Battle between Umayyads and Hindus of Sindh

The Siege of Debal, also known as the Siege of Debul, took place in the autumn of 712 AD, in which the Umayyad forces under Muhammed Ibn al-Qasim besieged Debal, a city under the Brahmin dynasty of Sindh ruled by Raja Dahir. The Umayyads defeated the Chach loyalists on the orders of the governor of Iraq, Al-Hajjaj ibn Yusuf, and captured it.
==Battle==
In 711, Muhammed ibn Qasim marched towards Debal with 6,000 Syrian cavalry and 3,000 camelry with a good number of Arab soldiers.

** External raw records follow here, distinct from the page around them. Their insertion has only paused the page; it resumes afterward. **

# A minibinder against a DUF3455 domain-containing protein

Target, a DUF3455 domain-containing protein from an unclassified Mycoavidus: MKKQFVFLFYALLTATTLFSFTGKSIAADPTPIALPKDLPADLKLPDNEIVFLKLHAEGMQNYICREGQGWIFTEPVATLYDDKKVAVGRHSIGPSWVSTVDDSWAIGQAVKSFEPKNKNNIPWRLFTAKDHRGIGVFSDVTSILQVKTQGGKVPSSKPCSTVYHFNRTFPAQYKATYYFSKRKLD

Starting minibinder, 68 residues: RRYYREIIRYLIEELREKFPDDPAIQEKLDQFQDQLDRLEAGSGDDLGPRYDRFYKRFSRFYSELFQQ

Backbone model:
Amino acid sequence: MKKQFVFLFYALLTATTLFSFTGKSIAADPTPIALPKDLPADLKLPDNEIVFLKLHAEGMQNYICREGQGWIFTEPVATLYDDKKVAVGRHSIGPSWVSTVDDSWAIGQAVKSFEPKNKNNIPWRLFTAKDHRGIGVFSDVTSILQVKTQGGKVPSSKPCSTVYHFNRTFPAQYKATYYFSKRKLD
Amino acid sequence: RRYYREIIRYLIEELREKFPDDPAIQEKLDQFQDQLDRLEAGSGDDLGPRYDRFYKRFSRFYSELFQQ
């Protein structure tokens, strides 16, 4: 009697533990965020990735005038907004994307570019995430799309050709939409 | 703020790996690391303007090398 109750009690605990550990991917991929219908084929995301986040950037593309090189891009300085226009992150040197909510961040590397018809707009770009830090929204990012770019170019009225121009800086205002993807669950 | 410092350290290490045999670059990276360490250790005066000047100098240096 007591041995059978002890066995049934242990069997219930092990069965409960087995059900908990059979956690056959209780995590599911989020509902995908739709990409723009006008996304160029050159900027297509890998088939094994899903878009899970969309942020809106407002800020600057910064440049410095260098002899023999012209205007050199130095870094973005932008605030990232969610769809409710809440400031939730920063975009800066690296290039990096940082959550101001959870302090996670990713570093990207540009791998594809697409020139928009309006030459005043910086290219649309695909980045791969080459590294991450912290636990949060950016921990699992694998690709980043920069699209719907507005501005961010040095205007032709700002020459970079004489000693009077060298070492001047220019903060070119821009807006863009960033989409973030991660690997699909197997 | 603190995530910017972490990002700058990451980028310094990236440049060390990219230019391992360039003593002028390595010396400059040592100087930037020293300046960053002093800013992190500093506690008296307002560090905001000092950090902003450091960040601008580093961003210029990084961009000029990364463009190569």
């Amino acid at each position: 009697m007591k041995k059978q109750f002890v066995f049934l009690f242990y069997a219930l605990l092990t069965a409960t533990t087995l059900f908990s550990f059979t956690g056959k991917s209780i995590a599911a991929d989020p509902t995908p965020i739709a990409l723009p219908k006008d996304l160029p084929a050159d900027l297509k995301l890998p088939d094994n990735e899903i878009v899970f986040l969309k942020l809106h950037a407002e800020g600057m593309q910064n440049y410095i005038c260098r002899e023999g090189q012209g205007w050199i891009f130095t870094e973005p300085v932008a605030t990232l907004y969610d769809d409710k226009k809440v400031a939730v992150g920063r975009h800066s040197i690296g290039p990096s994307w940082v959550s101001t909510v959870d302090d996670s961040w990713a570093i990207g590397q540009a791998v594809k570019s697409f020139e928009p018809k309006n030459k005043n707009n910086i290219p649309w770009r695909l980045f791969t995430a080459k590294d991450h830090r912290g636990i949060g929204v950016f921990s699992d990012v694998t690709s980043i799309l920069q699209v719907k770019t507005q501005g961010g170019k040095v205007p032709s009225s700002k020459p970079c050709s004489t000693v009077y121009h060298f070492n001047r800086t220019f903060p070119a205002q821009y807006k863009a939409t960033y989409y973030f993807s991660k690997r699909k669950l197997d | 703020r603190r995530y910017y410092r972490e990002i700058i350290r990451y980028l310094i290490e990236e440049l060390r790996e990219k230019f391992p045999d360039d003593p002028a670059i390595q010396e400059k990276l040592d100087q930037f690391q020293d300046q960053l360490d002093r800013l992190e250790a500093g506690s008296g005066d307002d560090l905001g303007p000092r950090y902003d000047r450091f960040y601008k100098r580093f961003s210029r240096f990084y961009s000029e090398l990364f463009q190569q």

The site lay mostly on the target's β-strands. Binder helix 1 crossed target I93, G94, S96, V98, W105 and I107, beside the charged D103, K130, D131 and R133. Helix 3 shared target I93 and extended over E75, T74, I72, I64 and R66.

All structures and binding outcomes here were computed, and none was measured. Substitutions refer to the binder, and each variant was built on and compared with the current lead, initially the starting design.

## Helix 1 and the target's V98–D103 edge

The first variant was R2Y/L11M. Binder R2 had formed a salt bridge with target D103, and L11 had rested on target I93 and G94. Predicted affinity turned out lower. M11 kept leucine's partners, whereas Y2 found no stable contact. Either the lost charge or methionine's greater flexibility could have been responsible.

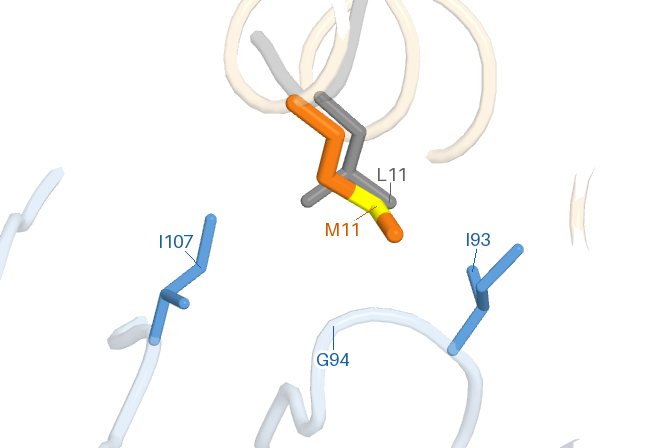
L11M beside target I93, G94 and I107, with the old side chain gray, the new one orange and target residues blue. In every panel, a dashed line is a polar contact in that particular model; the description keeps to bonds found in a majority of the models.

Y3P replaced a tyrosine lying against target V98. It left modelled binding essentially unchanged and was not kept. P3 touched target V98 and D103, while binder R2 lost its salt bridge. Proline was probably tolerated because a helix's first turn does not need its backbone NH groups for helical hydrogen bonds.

The city was commanded by a nephew of Dahir with an army of 4,000 Rajputs and 3,000 Brahmins. The Umayyad forces encamped outside the city walls for seven days waiting for permission from the governor of Iraq, Al-Hajjaj ibn Yusuf, to attack. On the eight day, Muhammed ibn Qasim received the letter from Al-Hajjaj and eventually the Umayyad Army scaled the walls of Debal and its people surrendered.